Berbagai paper dan kajian terkait biaya pembangunan kereta cepat di Eropa dapat disimpulkan bahwa biaya 5,5 miliar dolar AS yang dikeluarkan Indonesia terlalu mahal.
Arief membandingkan, berdasarkan data tahun 2012 biaya pembangunan kereta cepat di Jerman dengan panjang lintasan 250 Km dengan kecepatan rolling stock minimum 250 Km perjam hanya menghabiskan 2,145 miliar Euro.
Biaya itu dibutuhkan untuk medan lintasan yang sangat buruk, sedangkan dengan medan lintasan yang medium skenario hanya menghabiskan 990 juta Euro, dan untuk medan lintasan skenario yang terbaik senilai 495 juta Euro.
Biaya sebesar 5,5 miliar dolar AS meliputi biaya konstruksi dengan panjang lintasan sejauh 150 Km dengan 4 stasiun pemberhentian, dan pembelian rolling stock dengan kecepatan 250 Km perjam untuk kereta cepat Jakarta-Bandung juga kelewat mahal bila dibandingkan proyek serupa di China.
Padahal menurut arrolling stock, kata Arief, pembangunan dalam skenario medan lintasan yang sangat buruk per Km-nya dibutuhkan hanya 10 juta dolar AS. Belum lagi, biaya yang dikeluarkan pemerintah Indonesia belum termasuk biaya maintenance lintasan, biaya maintenance rolling stock dan biaya pengoperasiannya.
“Jokowi jangan dong terpengaruh gerakan-gerakan Rini Soemarno yang akan membuat negara bertambah hutang,” saran Arief.

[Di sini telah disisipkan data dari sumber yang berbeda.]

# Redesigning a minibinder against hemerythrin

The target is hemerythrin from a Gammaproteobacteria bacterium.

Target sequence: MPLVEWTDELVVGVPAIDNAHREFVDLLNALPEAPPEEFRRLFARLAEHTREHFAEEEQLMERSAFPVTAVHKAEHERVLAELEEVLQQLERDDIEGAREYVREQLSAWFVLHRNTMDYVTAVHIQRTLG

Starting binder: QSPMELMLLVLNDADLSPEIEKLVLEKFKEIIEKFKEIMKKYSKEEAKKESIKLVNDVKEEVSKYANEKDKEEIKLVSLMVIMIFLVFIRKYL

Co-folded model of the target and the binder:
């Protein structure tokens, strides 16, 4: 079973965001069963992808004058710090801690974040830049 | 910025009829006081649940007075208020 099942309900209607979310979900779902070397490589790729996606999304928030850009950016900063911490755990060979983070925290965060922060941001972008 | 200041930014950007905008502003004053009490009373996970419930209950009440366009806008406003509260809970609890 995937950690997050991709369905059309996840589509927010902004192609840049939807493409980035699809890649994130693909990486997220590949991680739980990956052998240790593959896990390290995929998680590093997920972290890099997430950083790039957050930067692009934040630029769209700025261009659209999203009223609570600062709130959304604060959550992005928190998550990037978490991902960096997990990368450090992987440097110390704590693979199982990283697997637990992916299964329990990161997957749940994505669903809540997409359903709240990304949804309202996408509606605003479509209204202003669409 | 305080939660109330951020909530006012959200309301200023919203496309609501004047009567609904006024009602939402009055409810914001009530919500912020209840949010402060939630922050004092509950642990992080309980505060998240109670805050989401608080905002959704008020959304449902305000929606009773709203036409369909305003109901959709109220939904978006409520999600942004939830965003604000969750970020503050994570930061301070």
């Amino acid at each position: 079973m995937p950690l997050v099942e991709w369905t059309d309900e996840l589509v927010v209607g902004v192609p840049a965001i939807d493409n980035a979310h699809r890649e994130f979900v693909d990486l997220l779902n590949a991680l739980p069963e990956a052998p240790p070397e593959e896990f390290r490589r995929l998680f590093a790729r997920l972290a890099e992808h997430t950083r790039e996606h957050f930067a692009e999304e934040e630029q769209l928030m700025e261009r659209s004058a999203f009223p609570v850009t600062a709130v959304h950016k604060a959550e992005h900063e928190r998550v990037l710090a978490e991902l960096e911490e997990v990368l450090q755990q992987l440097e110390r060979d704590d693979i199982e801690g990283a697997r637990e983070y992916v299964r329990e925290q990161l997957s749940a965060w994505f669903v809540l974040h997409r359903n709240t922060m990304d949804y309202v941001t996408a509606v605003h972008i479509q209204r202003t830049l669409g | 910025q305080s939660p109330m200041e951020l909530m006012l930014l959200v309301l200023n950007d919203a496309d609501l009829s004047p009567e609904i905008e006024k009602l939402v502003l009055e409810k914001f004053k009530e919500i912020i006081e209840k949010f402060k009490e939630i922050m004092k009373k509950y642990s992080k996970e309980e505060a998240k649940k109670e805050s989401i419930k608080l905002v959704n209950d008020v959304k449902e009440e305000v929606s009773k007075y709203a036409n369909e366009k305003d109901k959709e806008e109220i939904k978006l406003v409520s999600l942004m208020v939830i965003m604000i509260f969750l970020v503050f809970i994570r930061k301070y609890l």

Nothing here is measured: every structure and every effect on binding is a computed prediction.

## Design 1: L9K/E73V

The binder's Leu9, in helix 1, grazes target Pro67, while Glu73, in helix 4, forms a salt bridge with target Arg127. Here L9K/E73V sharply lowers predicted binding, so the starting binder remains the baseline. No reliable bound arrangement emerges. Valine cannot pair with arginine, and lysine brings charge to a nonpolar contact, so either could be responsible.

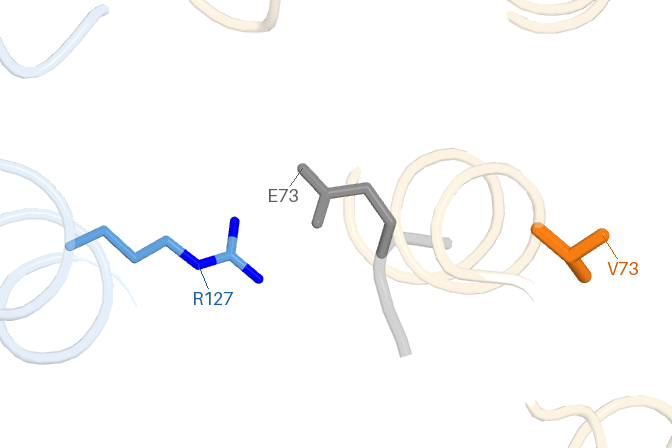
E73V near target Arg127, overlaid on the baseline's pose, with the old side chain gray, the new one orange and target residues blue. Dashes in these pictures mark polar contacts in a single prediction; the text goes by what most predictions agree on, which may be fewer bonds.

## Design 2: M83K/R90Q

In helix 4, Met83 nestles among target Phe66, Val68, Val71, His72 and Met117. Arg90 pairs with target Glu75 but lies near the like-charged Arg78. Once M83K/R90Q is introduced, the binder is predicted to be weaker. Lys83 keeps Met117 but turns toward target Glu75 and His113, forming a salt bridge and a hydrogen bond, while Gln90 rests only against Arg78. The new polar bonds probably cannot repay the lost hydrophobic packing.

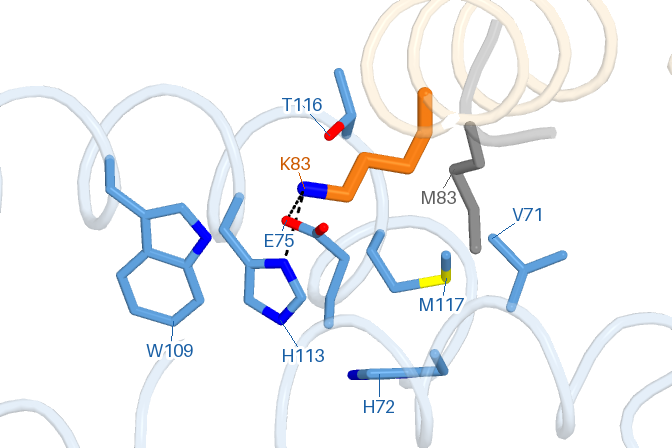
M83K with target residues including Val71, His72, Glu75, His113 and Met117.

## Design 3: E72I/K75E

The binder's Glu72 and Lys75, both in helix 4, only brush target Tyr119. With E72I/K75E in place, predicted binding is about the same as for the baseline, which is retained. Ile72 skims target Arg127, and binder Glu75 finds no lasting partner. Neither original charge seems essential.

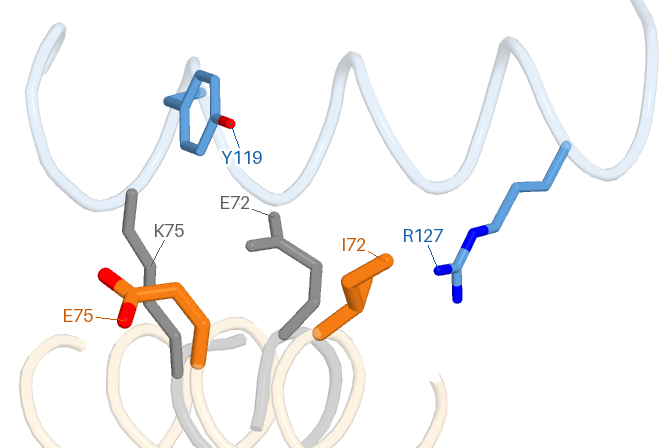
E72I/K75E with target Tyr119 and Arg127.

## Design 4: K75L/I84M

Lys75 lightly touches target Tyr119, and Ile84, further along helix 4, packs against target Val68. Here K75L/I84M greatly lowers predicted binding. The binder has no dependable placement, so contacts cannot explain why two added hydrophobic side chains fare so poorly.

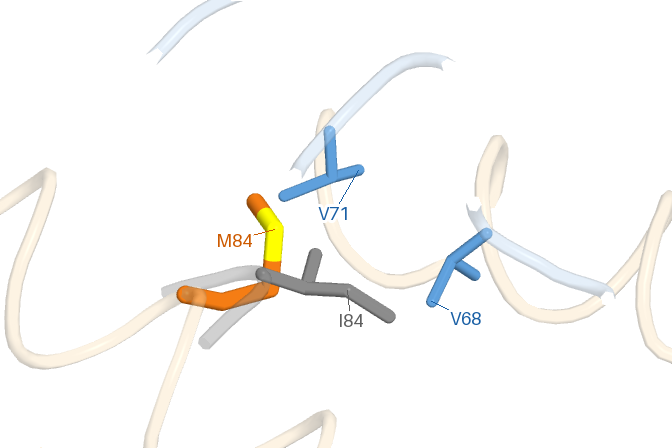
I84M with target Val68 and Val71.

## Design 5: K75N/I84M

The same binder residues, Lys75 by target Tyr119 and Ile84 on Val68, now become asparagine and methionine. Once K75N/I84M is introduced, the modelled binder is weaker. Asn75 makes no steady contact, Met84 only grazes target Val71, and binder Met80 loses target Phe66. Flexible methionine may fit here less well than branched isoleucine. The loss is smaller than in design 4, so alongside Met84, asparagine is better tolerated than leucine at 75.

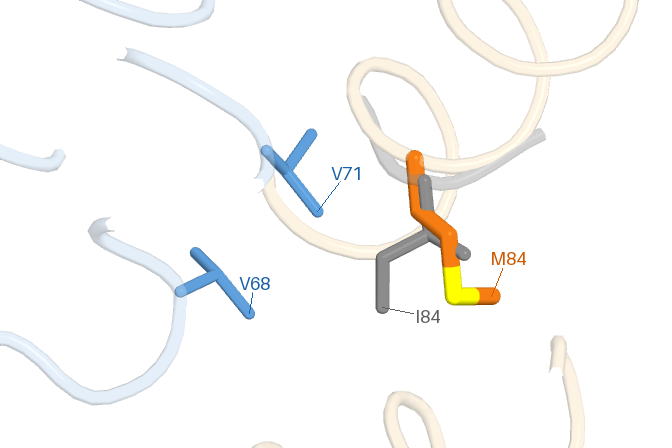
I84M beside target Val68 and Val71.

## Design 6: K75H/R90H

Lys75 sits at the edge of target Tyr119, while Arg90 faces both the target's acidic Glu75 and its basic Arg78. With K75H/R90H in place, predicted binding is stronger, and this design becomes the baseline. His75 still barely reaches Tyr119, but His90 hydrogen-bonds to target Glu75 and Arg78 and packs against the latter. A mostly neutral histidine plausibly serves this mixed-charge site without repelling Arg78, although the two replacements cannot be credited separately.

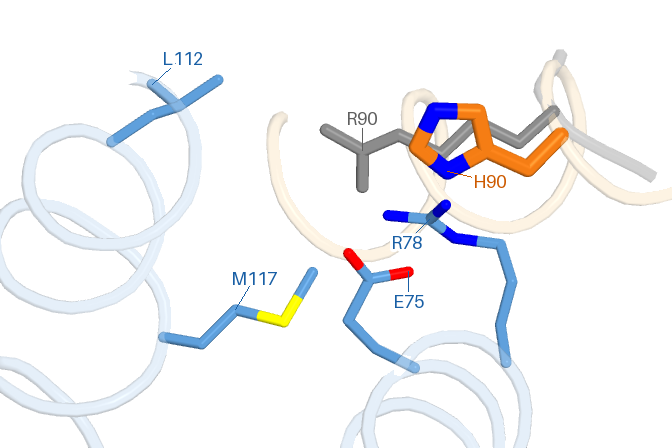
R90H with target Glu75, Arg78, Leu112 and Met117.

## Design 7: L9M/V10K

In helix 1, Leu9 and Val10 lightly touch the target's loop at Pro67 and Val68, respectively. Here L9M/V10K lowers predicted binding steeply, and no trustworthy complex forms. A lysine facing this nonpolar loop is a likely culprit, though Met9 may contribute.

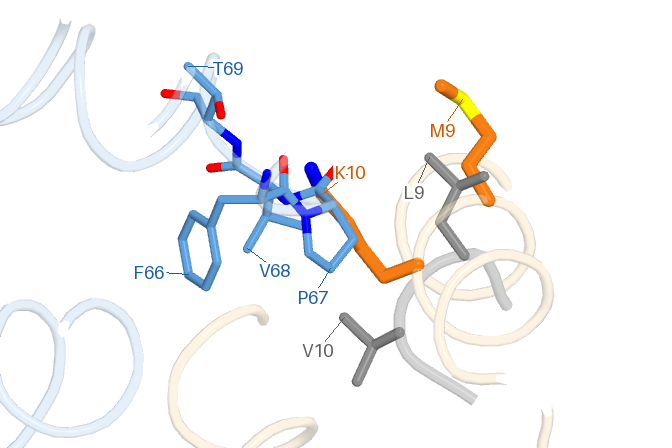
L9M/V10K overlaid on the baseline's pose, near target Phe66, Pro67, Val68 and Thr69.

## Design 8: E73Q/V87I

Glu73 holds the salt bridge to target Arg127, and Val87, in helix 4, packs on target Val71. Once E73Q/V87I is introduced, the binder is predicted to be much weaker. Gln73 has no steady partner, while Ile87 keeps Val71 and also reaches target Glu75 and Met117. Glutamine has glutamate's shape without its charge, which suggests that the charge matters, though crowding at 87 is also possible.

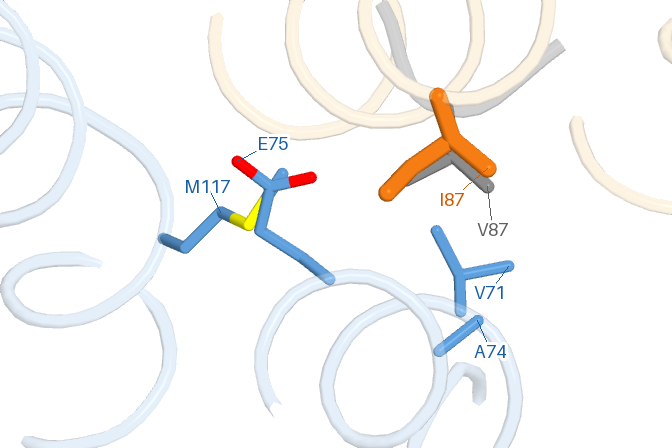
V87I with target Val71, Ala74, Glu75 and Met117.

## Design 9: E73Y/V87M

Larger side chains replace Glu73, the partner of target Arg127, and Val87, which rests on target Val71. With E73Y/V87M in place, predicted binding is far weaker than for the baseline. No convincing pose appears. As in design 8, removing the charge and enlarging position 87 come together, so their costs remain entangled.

“Ingat loh waktu krisis 98 semua hutang luar negeri swasta ditanggung oleh pemerintah. Apa lagi ini, lima BUMN terlibat dalam pinjaman luar negeri, apa nanti bukan negara yang nanggung. Jokowi, agak waraslah berpikir,” tukas Arief yang juga Ketua Umum Federasi Serikat Pekerja BUMN Bersatu [Rmol]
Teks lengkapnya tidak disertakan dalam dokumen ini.